Nvidia has officially begun shipping its DGX Station workstation, first unveiled at the GTC 2025 conference. Targeted at software developers, researchers, and data scientists, the DGX Station delivers significantly more power than the compact DGX Spark model. Preorders are already open with top OEMs like Asus, Dell, Gigabyte, MSI, Supermicro, and HP, with shipments expected to start within a few months.

At the heart of the DGX Station is Nvidia’s GB300 Grace Blackwell Ultra Superchip. This desktop ”superchip” combines a 72-core Grace CPU with a Blackwell Ultra GPU connected via a high-speed NVLink C2C interface capable of 900 GB/s. The system boasts 784 GB of unified memory: 496 GB of LPDDR5X for the CPU (396 GB/s bandwidth) and 252 GB of HBM3e dedicated to the GPU (7.1 TB/s bandwidth). This architecture allows the CPU and GPU memory pools to function as a single shared resource, giving them direct access to each other’s memory-critical for AI workloads that outgrow individual memory pools.

Unlike closed-box solutions, the DGX Station includes three PCIe Gen 5 x16 slots-one with 16 lanes and two with eight lanes each. These slots support discrete graphics cards such as the RTX Pro 6000 Workstation Edition, RTX Pro 6000 Blackwell Max-Q, RTX Pro 4000 Blackwell SFF, and RTX Pro 2000 Blackwell. This flexibility enables the DGX Station to handle a broad range of tasks, including AI training, simulation, rendering, and ray tracing.

Networking is powered by an Nvidia ConnectX-8 SuperNIC adapter with dual QSFP112 ports, delivering up to 800 Gbps bandwidth. Two DGX Stations can be linked to scale up compute-heavy simulations and AI workloads.

Storage options include four M.2 slots, along with standard audio and USB ports. The power supply uses a combination of a 24-pin ATX, an 8-pin EPS, and three 12V-2×6 connectors for the GPUs, with total system power consumption rated at 1600 watts.

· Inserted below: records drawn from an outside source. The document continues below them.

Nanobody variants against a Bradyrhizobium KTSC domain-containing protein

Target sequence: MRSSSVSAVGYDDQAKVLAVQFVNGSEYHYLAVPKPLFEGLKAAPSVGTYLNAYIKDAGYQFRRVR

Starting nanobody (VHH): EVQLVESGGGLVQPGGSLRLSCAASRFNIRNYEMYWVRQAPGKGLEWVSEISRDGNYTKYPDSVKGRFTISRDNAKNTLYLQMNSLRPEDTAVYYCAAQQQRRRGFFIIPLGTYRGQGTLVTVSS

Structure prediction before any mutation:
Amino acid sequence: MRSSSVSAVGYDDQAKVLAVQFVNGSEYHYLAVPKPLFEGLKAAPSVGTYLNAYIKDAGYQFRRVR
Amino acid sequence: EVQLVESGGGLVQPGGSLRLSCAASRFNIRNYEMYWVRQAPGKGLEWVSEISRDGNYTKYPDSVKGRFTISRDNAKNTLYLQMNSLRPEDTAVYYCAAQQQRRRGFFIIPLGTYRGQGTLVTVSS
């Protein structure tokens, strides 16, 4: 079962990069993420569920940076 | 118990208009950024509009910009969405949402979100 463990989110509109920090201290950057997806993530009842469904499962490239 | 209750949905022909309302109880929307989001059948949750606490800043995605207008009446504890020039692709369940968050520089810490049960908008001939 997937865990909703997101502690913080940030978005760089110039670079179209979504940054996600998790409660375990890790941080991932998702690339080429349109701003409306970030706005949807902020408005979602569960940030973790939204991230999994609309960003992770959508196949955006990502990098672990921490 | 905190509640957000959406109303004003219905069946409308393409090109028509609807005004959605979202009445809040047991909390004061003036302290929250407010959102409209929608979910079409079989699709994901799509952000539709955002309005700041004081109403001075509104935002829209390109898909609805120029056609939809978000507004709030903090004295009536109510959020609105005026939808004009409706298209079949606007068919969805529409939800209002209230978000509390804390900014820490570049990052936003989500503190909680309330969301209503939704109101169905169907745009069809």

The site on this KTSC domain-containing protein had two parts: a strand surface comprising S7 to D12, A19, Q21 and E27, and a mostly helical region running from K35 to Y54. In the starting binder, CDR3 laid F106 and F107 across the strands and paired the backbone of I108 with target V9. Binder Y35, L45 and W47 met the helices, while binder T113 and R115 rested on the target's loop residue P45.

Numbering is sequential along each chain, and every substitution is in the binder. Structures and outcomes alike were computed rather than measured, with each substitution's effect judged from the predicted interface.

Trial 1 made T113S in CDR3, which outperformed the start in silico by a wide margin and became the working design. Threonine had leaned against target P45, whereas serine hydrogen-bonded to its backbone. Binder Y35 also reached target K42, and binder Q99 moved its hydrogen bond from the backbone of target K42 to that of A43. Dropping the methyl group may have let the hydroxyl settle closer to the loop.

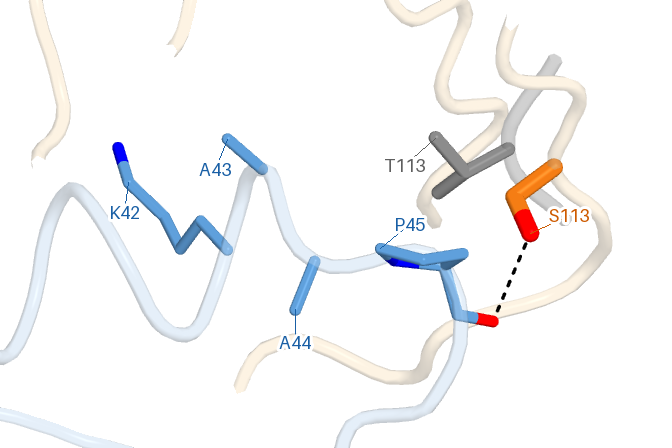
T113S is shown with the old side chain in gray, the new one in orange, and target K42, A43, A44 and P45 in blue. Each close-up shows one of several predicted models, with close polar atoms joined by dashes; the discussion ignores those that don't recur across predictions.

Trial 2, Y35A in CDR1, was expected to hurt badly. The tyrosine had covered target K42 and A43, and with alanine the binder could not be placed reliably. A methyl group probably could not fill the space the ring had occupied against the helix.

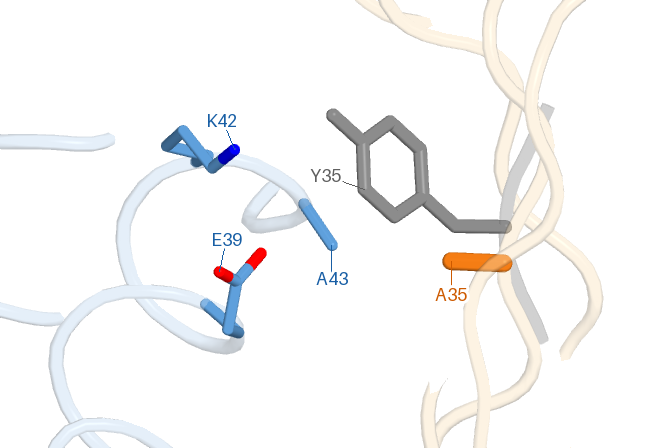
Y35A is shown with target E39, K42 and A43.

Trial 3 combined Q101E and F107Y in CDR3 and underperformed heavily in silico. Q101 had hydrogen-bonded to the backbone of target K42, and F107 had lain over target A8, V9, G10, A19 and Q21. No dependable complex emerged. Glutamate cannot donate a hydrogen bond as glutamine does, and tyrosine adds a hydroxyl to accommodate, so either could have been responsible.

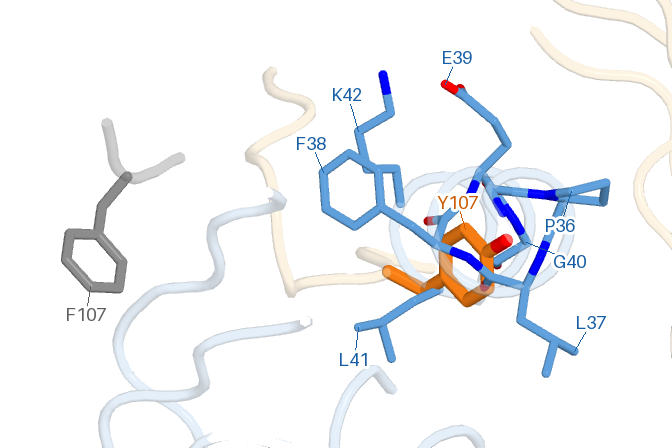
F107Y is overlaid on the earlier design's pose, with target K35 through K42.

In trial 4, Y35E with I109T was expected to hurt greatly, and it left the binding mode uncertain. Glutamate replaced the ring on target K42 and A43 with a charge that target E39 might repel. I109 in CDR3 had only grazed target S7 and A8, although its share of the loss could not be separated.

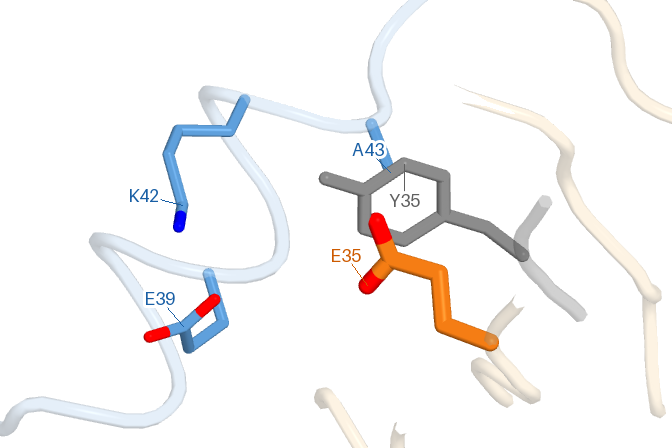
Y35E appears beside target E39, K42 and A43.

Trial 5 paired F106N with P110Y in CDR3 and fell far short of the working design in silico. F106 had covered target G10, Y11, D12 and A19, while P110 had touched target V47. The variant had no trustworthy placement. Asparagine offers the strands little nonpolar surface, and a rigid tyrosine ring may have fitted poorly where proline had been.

The DGX Station fits between Nvidia’s small-footprint AI accelerators like the DGX Spark and its full-size rack-mounted DGX servers. It marks Nvidia’s first desktop supercomputer leveraging the GB300 unified memory architecture in a form factor accessible to individual researchers and small labs. While pricing hasn’t been officially announced, analysts estimate a starting price around $40,000 to $50,000-a level far from consumer reach but attractive for corporate R&D and academic institutions.

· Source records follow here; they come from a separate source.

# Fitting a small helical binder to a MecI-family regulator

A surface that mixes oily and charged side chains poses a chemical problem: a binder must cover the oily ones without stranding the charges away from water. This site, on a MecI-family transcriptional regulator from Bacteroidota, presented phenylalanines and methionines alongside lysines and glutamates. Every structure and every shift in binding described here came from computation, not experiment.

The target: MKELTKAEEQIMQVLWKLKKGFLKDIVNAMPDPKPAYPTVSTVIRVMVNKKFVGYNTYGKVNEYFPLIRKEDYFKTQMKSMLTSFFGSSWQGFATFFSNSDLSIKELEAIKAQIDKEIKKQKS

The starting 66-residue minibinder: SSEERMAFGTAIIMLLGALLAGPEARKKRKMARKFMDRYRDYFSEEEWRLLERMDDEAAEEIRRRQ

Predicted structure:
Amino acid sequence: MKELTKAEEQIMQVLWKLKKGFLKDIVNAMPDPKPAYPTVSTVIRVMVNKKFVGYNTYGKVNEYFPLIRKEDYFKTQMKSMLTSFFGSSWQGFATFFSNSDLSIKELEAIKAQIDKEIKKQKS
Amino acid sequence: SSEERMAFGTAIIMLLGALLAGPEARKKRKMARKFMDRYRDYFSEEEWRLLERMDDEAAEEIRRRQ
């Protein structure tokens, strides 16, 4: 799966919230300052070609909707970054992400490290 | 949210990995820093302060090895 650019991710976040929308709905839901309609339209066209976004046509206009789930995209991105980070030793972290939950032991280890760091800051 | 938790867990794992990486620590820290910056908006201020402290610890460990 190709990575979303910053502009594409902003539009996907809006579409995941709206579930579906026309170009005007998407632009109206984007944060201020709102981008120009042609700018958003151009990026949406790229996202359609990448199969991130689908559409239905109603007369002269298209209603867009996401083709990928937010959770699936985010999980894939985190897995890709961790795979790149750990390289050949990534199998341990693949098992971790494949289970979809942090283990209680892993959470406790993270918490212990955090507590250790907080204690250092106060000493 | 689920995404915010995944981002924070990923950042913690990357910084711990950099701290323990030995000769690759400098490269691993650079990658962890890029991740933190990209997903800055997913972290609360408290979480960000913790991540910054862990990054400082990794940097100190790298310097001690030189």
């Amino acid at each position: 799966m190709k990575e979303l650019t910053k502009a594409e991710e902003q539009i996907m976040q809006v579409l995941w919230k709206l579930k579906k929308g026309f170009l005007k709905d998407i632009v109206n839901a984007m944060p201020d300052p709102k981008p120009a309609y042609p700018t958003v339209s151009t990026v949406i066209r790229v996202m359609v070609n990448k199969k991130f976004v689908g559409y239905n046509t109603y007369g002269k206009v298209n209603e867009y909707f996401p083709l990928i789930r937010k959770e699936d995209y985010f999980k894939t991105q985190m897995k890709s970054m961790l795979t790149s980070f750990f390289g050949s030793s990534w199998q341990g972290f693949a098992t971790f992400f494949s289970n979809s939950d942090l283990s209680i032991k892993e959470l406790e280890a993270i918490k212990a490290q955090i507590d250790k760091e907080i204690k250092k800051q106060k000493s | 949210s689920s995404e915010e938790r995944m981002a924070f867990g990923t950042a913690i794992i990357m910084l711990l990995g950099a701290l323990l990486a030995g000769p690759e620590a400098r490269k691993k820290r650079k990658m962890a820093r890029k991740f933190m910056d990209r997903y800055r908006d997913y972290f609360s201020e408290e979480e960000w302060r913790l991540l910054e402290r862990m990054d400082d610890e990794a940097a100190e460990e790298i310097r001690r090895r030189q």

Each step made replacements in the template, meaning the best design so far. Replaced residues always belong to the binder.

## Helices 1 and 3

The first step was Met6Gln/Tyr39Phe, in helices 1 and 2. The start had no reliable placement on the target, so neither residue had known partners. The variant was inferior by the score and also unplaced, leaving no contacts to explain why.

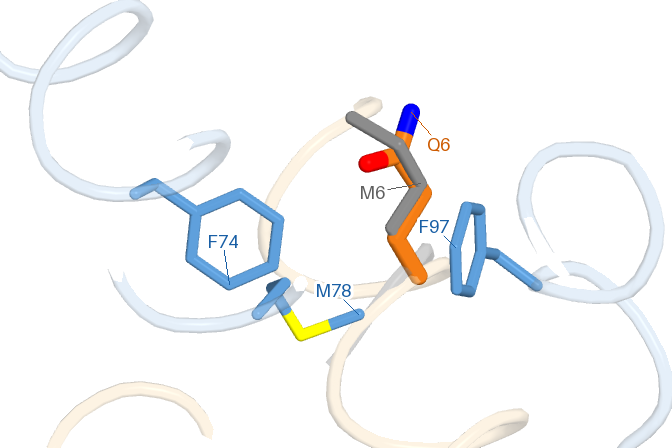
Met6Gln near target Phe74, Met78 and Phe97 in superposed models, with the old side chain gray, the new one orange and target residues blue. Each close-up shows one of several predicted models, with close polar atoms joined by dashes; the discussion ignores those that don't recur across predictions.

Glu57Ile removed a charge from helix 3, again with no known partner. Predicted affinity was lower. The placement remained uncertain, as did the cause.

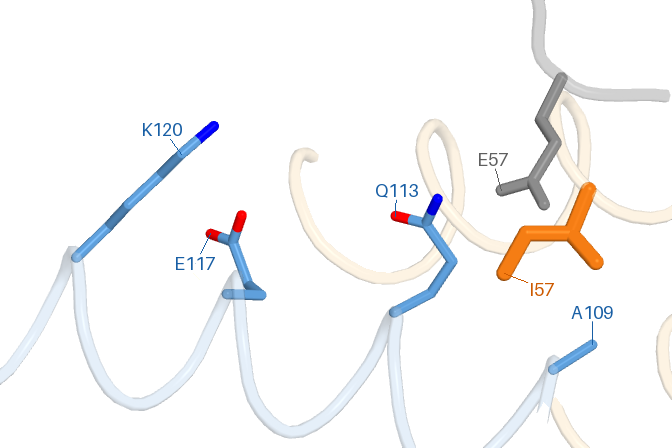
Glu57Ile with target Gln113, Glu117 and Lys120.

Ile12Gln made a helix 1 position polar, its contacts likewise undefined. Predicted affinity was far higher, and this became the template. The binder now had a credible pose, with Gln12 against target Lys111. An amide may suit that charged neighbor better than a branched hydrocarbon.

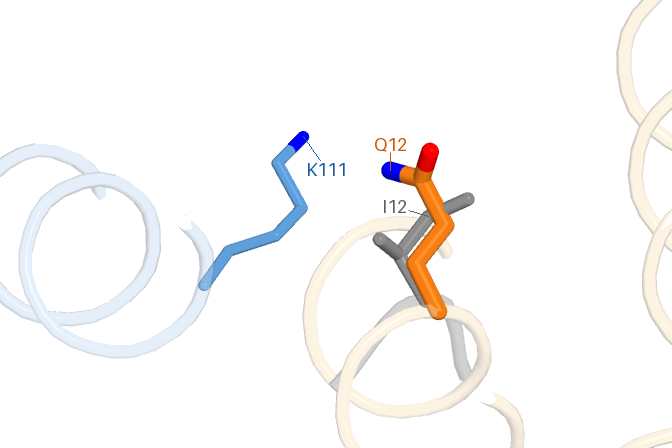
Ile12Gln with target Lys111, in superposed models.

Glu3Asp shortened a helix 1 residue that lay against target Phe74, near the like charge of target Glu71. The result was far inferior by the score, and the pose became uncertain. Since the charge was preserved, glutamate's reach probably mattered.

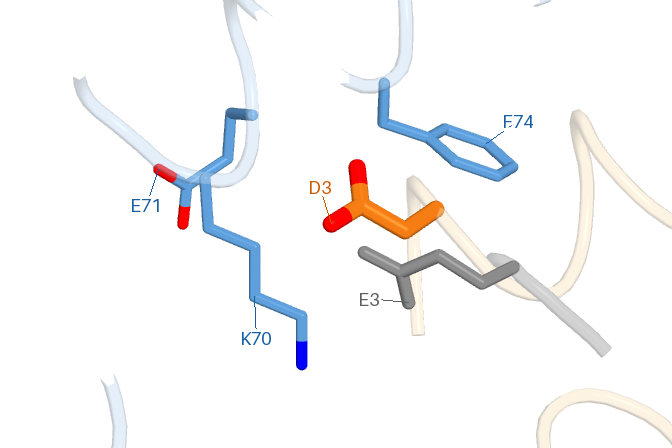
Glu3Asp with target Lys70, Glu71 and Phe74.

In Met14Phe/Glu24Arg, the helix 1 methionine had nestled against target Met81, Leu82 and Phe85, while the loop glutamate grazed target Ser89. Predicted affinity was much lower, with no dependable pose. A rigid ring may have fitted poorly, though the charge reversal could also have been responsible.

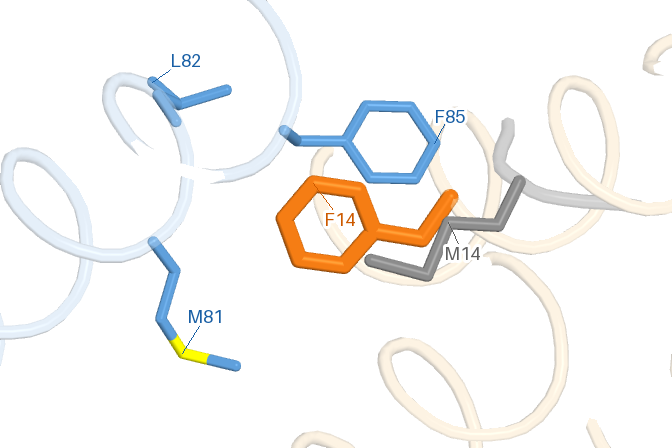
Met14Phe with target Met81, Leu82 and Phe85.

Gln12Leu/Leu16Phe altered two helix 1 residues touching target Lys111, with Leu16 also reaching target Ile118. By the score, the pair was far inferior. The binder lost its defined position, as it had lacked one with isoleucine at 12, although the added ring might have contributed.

Here is a summary of the DGX Station pricing estimates and availability:

  • Preorders open with OEMs: Asus, Dell, Gigabyte, MSI, Supermicro, HP
  • Shipments expected within a few months from launch
  • Estimated starting price: $40,000 to $50,000

Compared to offerings from Apple’s M-series chips or AMD’s AI-capable processors, Nvidia’s DGX Station uniquely targets the intersection of CPU-GPU unified memory in a workstation optimized for large-scale AI and data workloads. The inclusion of versatile PCIe slots and high-end network adapters further distinguishes it from the typical compact AI systems currently available.

Looking ahead, the DGX Station could reshape how midsize research teams and enterprises deploy AI hardware, bridging the gap between portable accelerators and bulky server racks. Key to watch will be how effectively Nvidia’s unified memory architecture accelerates real-world AI projects and whether broad OEM adoption drives wider availability or pricing adjustments in future iterations.